[TASK TO COMPLETE]
Take nothing but the lines from the one with "Designer: The binder's" through the one with "Overlay of p.Asp82Met" in the entries below, both ends kept, and return them exactly with pictures left out.

[RECORD EXTRACTS]
# # # #

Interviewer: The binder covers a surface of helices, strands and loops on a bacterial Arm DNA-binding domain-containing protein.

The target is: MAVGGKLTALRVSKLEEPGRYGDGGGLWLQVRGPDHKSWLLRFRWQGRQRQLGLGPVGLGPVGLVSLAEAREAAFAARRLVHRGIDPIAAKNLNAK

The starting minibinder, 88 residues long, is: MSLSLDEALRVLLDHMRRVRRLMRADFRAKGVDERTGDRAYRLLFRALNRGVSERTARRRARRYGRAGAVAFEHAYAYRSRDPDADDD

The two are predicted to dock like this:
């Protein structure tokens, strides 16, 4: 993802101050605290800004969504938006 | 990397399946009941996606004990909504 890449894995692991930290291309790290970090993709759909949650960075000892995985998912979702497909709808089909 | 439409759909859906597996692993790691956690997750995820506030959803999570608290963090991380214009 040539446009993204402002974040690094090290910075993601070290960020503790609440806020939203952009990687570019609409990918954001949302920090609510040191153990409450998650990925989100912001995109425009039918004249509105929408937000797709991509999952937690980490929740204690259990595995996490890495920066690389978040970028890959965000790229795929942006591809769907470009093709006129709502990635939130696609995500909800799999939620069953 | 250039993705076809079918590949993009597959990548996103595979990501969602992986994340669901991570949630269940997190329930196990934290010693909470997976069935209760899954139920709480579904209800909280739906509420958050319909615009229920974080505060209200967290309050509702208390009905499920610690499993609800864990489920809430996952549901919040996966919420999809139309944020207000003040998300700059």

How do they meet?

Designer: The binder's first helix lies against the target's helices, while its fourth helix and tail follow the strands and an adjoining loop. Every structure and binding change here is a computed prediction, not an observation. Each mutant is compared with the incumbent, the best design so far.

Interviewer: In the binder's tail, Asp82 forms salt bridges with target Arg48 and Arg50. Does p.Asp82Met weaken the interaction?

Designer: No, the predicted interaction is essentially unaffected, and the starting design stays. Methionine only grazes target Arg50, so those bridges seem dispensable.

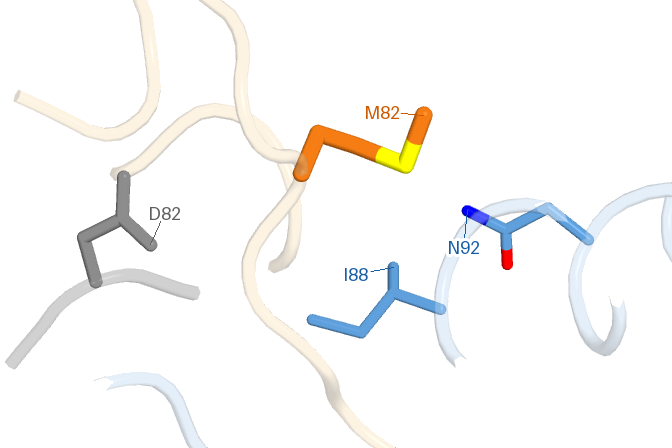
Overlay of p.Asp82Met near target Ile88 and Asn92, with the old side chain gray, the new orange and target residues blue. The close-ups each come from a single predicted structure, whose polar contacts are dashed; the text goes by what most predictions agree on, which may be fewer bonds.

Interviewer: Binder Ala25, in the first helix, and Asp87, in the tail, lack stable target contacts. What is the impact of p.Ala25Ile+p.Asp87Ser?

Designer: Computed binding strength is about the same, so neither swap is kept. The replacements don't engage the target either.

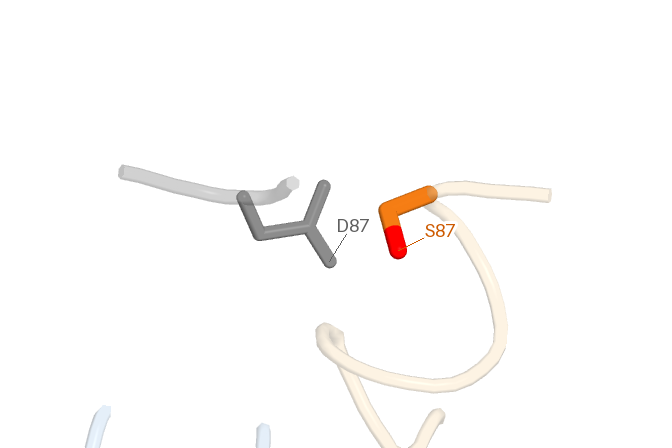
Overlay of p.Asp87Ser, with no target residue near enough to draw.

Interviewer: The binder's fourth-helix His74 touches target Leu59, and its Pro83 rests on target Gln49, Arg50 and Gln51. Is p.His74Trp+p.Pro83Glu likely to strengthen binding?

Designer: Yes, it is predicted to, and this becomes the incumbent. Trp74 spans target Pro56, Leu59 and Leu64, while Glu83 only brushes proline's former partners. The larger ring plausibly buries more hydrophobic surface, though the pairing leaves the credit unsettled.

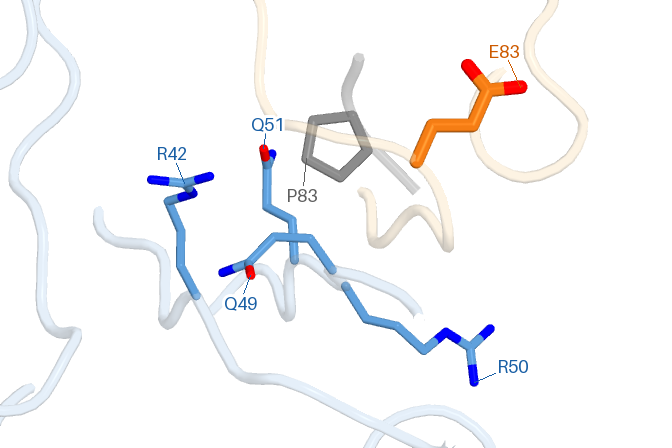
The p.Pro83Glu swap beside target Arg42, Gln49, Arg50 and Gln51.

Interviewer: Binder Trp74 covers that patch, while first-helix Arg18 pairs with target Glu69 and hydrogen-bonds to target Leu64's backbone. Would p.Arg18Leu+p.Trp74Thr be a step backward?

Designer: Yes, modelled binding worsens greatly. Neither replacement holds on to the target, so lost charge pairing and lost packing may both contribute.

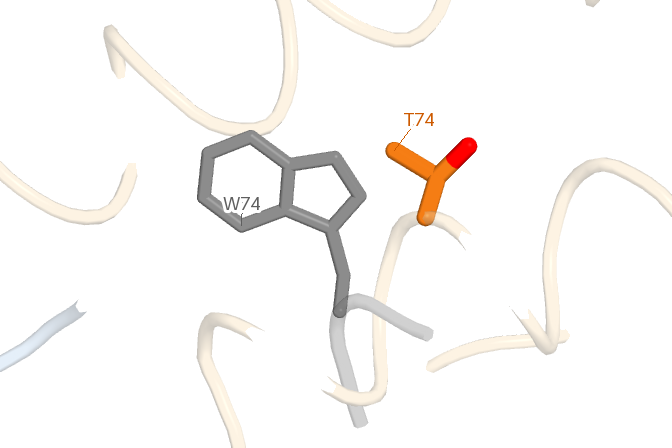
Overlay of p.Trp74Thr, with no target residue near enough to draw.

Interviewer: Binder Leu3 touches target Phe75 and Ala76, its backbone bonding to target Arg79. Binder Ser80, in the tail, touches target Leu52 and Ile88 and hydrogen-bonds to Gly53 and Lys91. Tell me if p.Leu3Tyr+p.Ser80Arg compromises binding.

# # # #

[EXERCISE ANSWER]
Designer: The binder's first helix lies against the target's helices, while its fourth helix and tail follow the strands and an adjoining loop. Every structure and binding change here is a computed prediction, not an observation. Each mutant is compared with the incumbent, the best design so far.

Interviewer: In the binder's tail, Asp82 forms salt bridges with target Arg48 and Arg50. Does p.Asp82Met weaken the interaction?

Designer: No, the predicted interaction is essentially unaffected, and the starting design stays. Methionine only grazes target Arg50, so those bridges seem dispensable.

Overlay of p.Asp82Met near target Ile88 and Asn92, with the old side chain gray, the new orange and target residues blue. The close-ups each come from a single predicted structure, whose polar contacts are dashed; the text goes by what most predictions agree on, which may be fewer bonds.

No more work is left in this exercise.